Filter these entries down to the lines that hold the word "scheme", and show each of them.
--
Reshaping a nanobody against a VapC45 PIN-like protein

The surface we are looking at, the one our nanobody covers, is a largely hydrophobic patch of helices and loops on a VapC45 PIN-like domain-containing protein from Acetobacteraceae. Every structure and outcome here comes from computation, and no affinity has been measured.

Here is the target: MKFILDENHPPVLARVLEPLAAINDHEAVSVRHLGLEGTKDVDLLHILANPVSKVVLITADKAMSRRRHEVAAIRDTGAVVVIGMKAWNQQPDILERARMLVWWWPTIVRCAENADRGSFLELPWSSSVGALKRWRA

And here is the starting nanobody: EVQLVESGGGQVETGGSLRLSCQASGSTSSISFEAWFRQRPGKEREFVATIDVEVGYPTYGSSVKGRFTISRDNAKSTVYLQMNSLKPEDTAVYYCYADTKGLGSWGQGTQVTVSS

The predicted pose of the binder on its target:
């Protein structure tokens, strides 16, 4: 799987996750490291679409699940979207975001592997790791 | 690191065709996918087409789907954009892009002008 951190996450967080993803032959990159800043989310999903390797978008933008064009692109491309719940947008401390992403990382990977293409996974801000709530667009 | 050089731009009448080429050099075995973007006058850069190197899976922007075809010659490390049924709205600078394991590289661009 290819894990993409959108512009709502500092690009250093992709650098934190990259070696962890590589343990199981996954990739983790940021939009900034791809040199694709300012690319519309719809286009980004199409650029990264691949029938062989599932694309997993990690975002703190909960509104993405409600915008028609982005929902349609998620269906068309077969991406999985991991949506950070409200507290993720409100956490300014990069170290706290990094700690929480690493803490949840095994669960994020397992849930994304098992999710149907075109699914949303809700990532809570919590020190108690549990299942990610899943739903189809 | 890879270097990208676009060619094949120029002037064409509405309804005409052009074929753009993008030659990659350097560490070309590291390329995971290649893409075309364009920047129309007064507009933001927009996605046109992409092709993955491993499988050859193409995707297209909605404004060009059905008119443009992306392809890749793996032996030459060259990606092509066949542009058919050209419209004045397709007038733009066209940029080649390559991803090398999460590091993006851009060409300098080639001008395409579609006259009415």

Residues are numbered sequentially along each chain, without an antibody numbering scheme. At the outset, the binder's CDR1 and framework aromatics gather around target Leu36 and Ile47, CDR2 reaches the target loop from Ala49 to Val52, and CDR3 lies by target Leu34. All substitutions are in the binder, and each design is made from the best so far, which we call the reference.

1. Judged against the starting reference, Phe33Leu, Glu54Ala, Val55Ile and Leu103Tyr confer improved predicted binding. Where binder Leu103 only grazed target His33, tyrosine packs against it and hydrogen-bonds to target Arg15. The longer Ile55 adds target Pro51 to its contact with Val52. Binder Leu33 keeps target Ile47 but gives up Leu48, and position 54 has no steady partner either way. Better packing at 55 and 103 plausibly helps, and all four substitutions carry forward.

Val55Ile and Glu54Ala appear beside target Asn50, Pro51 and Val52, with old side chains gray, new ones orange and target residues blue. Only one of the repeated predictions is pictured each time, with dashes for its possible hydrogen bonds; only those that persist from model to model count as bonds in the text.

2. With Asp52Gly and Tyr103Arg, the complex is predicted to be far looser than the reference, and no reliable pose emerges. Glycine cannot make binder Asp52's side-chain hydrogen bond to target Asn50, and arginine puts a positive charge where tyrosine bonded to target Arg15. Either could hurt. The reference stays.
--
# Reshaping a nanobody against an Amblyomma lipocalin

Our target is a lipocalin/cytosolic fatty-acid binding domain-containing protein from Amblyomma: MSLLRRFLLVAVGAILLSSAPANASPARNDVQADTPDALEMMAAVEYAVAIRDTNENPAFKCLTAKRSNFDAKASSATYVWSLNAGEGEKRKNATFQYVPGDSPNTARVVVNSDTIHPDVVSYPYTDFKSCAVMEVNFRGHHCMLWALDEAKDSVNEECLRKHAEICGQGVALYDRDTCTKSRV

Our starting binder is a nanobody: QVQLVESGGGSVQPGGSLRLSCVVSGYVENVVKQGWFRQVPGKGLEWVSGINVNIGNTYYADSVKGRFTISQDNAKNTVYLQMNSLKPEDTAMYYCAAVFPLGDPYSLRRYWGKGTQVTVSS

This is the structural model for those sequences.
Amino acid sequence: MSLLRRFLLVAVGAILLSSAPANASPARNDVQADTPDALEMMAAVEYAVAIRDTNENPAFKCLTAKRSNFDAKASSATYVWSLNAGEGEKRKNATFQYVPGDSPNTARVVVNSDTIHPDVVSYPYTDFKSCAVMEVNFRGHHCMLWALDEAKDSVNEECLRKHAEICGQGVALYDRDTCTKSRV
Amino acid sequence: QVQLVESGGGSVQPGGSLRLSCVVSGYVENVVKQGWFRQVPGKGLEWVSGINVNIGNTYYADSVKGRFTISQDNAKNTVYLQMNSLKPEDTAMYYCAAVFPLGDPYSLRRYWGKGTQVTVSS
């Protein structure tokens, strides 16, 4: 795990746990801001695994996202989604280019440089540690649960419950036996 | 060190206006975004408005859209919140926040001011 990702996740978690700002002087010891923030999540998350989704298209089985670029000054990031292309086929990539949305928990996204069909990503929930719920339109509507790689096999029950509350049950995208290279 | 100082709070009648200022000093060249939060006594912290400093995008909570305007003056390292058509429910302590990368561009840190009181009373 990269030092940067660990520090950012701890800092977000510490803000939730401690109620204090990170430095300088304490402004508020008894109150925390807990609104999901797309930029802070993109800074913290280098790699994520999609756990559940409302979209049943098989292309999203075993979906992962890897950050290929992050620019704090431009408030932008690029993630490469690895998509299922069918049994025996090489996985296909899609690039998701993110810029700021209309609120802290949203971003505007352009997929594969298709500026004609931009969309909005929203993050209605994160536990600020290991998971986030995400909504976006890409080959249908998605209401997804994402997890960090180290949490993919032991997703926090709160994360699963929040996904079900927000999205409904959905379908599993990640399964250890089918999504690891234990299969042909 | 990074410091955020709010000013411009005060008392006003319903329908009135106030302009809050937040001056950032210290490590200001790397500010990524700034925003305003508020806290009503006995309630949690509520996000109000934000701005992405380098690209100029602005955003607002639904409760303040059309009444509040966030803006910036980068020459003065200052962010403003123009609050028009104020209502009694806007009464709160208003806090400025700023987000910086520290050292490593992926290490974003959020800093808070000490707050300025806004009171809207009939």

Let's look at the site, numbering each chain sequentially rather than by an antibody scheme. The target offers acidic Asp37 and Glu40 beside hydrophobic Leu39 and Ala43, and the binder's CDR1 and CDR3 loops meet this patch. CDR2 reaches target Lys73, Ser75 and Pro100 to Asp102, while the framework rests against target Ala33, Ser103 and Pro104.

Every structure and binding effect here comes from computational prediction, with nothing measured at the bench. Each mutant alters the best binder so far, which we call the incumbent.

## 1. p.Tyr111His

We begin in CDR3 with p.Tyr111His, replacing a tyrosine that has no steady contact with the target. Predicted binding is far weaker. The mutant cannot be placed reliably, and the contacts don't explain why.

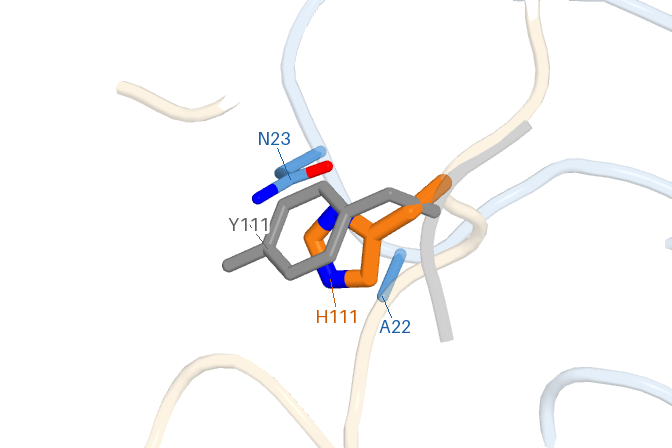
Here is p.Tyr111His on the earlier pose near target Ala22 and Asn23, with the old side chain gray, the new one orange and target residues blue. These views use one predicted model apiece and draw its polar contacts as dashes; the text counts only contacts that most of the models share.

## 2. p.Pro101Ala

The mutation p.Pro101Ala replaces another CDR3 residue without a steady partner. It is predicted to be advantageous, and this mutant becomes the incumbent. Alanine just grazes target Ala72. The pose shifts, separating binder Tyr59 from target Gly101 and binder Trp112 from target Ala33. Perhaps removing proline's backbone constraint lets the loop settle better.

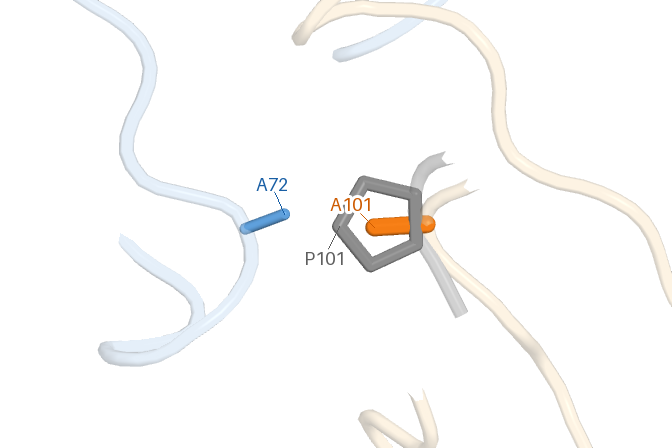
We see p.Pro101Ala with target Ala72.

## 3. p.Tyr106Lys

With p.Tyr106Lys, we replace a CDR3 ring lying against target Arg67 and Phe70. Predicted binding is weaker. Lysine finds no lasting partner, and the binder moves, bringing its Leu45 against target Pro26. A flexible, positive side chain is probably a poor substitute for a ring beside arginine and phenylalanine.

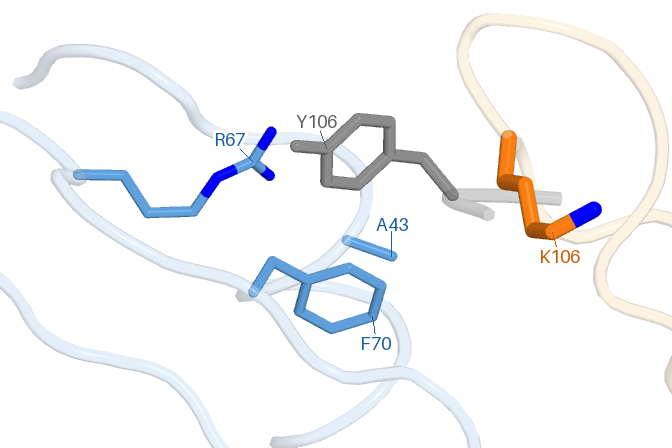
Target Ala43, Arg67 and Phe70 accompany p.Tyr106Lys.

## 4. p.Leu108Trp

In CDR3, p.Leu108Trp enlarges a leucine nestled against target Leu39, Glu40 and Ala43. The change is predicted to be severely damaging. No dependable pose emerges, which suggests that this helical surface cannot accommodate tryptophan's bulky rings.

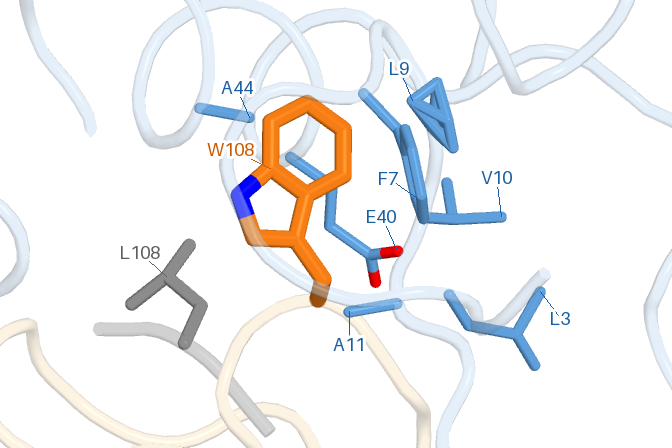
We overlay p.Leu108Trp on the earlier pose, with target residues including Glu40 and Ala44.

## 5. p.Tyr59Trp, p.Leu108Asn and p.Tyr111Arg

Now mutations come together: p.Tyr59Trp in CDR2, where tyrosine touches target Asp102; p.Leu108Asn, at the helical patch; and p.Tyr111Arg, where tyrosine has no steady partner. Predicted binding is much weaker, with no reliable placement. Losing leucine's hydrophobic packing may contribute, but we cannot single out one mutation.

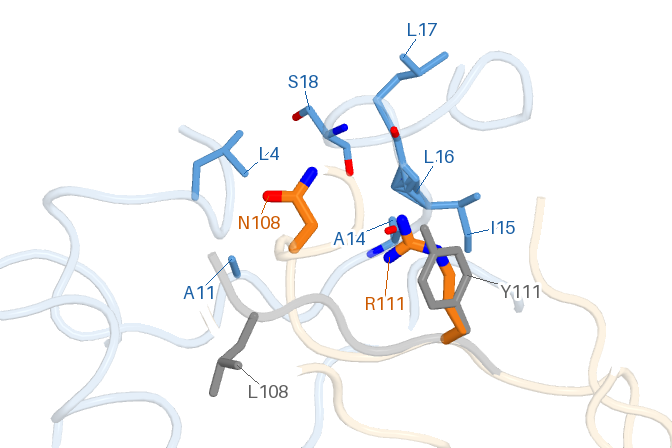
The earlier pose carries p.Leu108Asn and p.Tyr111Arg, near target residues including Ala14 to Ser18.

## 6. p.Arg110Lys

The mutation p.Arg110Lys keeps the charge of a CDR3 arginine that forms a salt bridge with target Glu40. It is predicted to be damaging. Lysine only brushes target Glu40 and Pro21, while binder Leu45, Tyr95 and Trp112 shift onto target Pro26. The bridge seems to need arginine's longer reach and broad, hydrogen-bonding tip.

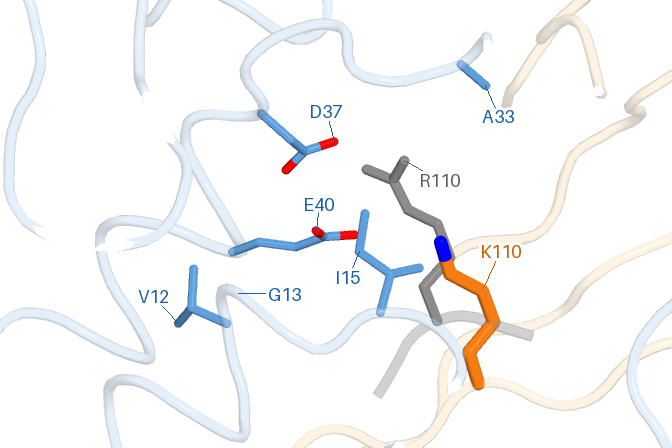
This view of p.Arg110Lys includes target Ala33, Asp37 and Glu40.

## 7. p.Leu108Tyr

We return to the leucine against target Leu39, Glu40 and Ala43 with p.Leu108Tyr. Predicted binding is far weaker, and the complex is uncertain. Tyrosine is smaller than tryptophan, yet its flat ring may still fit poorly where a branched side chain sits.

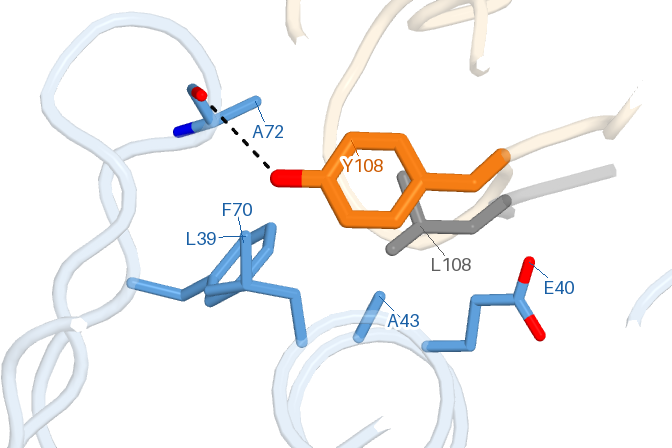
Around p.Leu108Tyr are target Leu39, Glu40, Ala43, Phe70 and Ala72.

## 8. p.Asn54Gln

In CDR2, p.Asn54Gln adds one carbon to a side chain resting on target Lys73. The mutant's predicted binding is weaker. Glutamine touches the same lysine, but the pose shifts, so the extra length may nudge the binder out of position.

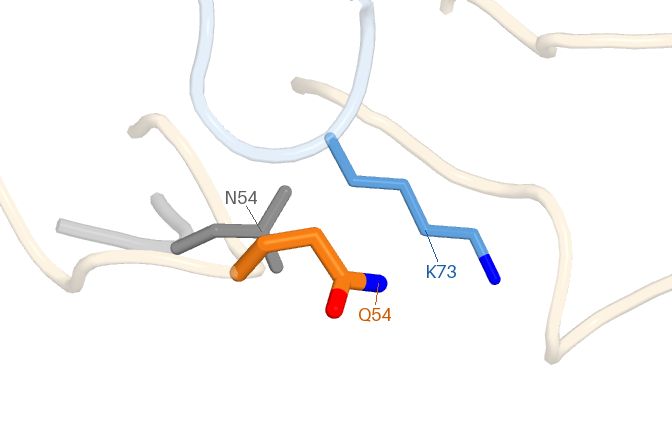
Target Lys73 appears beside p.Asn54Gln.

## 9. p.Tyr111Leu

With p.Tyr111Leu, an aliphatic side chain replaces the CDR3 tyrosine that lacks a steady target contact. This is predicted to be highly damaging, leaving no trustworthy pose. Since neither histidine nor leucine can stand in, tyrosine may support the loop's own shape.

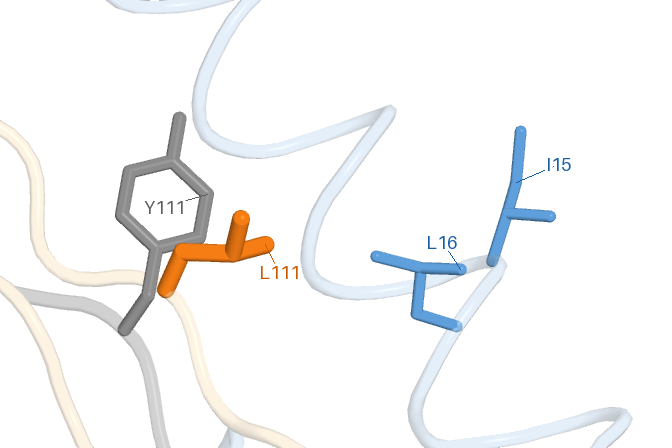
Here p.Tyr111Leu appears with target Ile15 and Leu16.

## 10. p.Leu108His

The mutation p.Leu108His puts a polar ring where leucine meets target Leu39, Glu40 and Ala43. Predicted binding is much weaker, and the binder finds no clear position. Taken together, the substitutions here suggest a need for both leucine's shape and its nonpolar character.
--
* **RESPONSE BELOW**:
Residues are numbered sequentially along each chain, without an antibody numbering scheme. At the outset, the binder's CDR1 and framework aromatics gather around target Leu36 and Ile47, CDR2 reaches the target loop from Ala49 to Val52, and CDR3 lies by target Leu34. All substitutions are in the binder, and each design is made from the best so far, which we call the reference.
Let's look at the site, numbering each chain sequentially rather than by an antibody scheme. The target offers acidic Asp37 and Glu40 beside hydrophobic Leu39 and Ala43, and the binder's CDR1 and CDR3 loops meet this patch. CDR2 reaches target Lys73, Ser75 and Pro100 to Asp102, while the framework rests against target Ala33, Ser103 and Pro104.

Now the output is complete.